-- Opening Marker --
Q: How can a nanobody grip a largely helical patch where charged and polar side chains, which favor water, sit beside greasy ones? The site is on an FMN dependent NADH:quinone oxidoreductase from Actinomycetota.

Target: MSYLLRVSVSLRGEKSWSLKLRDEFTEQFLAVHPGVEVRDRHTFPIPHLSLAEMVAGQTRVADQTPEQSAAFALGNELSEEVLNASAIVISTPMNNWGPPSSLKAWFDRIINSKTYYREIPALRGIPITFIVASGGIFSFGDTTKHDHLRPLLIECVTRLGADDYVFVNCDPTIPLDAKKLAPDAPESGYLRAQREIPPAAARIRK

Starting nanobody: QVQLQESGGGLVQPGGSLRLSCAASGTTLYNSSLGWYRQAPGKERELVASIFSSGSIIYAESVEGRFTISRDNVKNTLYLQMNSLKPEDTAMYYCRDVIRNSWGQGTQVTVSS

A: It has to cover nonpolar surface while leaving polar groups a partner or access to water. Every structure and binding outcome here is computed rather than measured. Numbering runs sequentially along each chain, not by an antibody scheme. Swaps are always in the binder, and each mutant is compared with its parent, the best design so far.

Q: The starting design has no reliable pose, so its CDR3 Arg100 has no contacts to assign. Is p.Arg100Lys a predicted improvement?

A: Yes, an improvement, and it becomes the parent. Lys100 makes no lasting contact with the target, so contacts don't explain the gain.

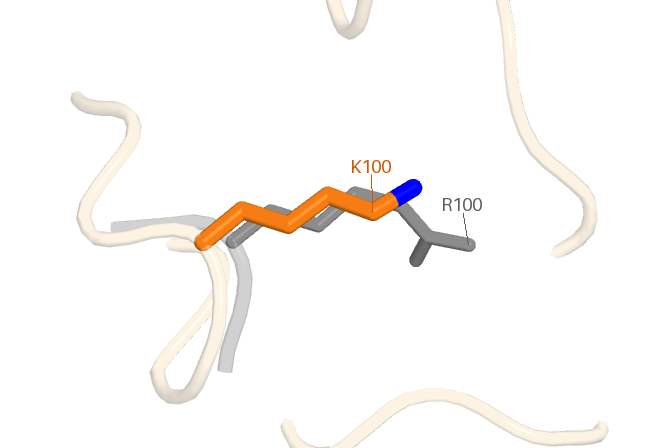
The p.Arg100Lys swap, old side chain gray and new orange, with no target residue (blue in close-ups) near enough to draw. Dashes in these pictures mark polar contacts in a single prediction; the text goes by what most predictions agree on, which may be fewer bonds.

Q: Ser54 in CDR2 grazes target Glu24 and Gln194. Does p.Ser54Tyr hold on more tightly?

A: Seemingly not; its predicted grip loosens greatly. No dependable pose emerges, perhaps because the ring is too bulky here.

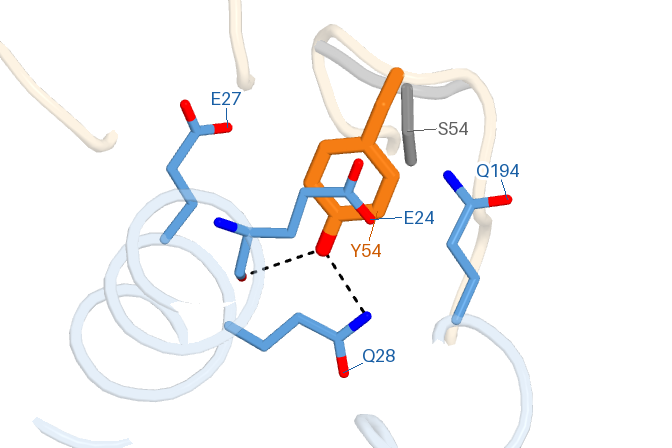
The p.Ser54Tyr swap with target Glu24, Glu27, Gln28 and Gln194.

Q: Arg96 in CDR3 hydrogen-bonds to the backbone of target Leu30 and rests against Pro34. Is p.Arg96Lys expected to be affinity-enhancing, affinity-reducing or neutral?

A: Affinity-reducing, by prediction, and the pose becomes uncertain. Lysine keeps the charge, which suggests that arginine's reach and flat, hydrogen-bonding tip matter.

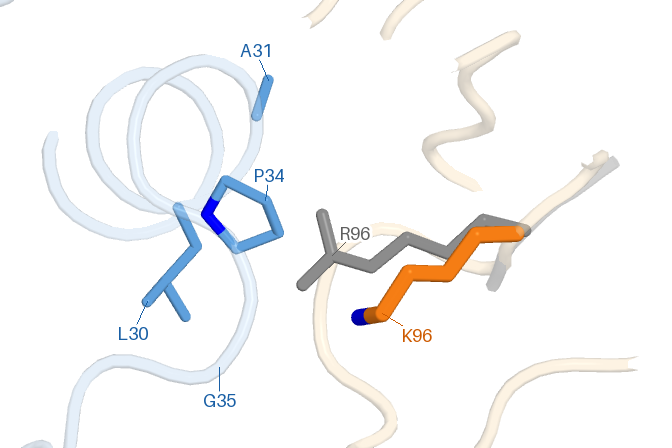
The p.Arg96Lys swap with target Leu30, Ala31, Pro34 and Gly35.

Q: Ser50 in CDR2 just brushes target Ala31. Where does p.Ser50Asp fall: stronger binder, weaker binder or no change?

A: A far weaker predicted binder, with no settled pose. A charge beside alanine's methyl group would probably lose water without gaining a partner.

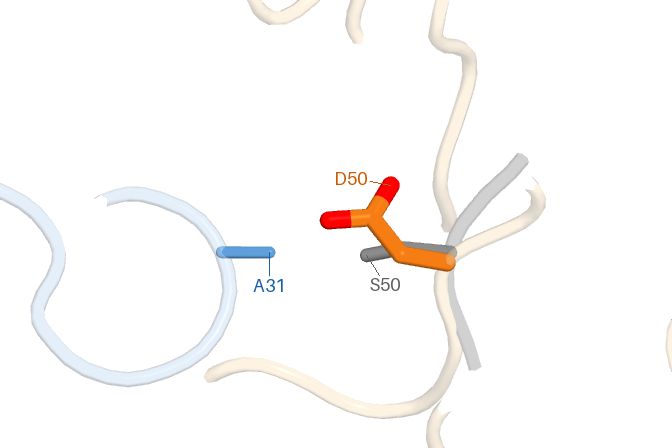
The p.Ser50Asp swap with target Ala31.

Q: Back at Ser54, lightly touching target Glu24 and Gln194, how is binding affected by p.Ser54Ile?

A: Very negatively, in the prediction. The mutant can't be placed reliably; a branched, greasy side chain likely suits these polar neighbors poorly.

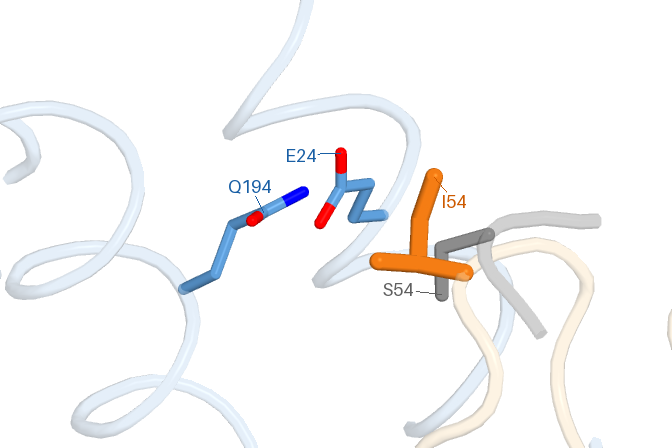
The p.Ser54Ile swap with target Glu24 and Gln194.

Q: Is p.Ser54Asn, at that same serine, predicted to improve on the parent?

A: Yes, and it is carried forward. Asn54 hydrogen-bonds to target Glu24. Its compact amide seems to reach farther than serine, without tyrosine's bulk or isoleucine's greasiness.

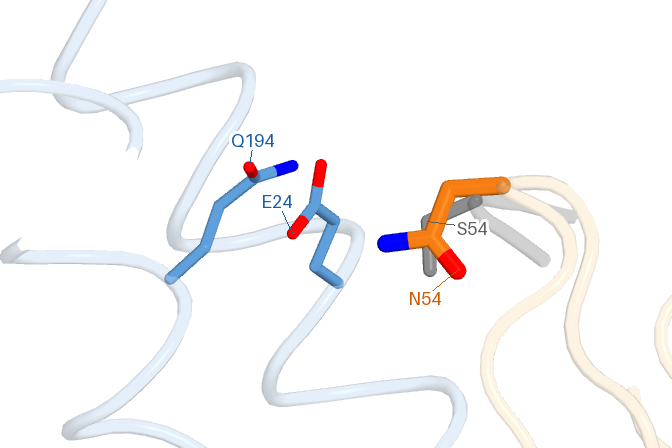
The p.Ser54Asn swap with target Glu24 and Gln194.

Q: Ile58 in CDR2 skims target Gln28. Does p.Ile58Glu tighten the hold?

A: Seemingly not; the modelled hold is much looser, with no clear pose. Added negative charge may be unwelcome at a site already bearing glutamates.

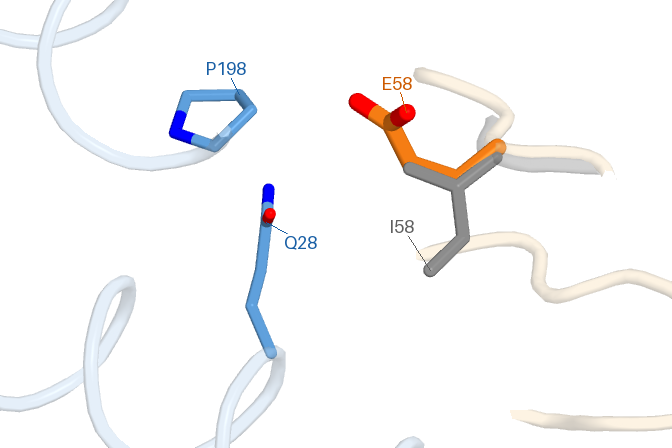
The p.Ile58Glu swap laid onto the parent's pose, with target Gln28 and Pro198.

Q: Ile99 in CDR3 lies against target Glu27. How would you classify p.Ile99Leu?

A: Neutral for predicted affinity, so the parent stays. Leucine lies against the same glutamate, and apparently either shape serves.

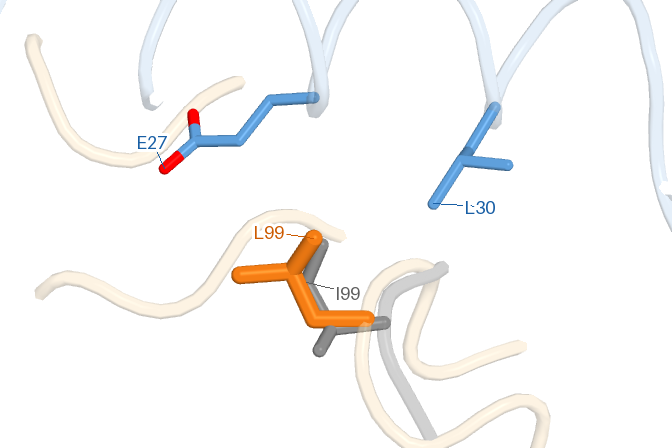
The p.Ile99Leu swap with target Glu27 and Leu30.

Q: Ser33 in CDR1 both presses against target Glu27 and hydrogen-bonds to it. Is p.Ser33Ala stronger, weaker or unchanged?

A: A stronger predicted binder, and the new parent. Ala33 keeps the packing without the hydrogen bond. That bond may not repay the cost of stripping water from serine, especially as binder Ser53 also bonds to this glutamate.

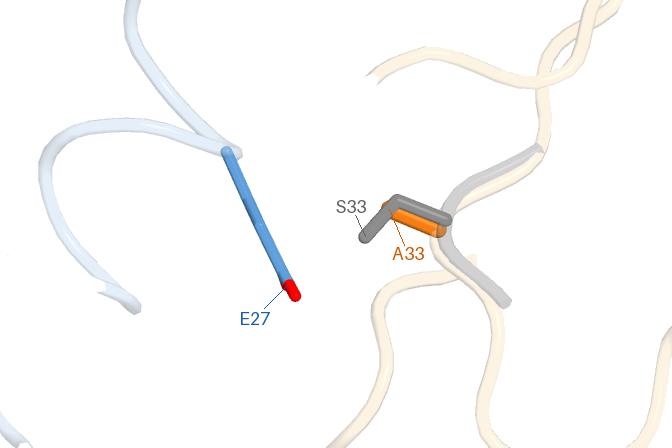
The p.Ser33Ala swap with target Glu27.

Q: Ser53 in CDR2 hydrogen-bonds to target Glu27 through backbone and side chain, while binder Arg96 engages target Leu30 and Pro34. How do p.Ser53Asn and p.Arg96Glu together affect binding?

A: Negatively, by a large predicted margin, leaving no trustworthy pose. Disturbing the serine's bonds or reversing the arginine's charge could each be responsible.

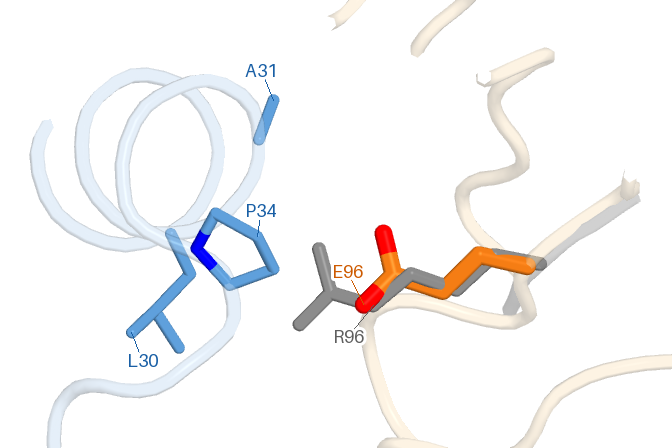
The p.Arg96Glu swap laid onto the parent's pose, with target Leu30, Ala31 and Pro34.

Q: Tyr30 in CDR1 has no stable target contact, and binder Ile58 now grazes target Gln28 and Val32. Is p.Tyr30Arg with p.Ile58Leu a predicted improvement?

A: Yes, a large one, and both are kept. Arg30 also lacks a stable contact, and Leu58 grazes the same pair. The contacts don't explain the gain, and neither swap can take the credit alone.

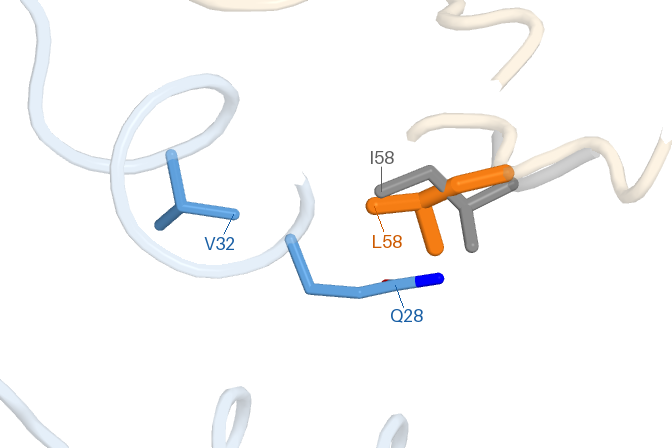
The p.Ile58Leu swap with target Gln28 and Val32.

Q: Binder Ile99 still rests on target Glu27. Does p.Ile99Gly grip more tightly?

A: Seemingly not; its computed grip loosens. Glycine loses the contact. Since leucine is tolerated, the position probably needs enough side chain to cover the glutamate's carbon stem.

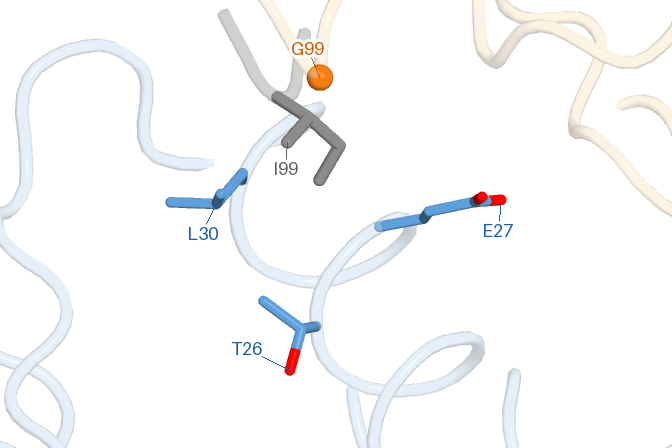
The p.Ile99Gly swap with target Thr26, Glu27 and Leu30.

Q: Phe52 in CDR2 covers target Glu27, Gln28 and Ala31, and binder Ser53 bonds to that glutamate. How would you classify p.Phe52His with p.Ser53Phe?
-- Closing Marker --
**TASK TO CARRY OUT:**
Could you write out exactly the lines of the data above that run from the one holding "The p.Ser33Ala swap with target Glu27." to the one holding "Q: Tyr30 in", with both ends in and all pictures out?

**SOLUTION FOR THIS TASK:**
The p.Ser33Ala swap with target Glu27.

Q: Ser53 in CDR2 hydrogen-bonds to target Glu27 through backbone and side chain, while binder Arg96 engages target Leu30 and Pro34. How do p.Ser53Asn and p.Arg96Glu together affect binding?

A: Negatively, by a large predicted margin, leaving no trustworthy pose. Disturbing the serine's bonds or reversing the arginine's charge could each be responsible.

The p.Arg96Glu swap laid onto the parent's pose, with target Leu30, Ala31 and Pro34.

Q: Tyr30 in CDR1 has no stable target contact, and binder Ile58 now grazes target Gln28 and Val32. Is p.Tyr30Arg with p.Ile58Leu a predicted improvement?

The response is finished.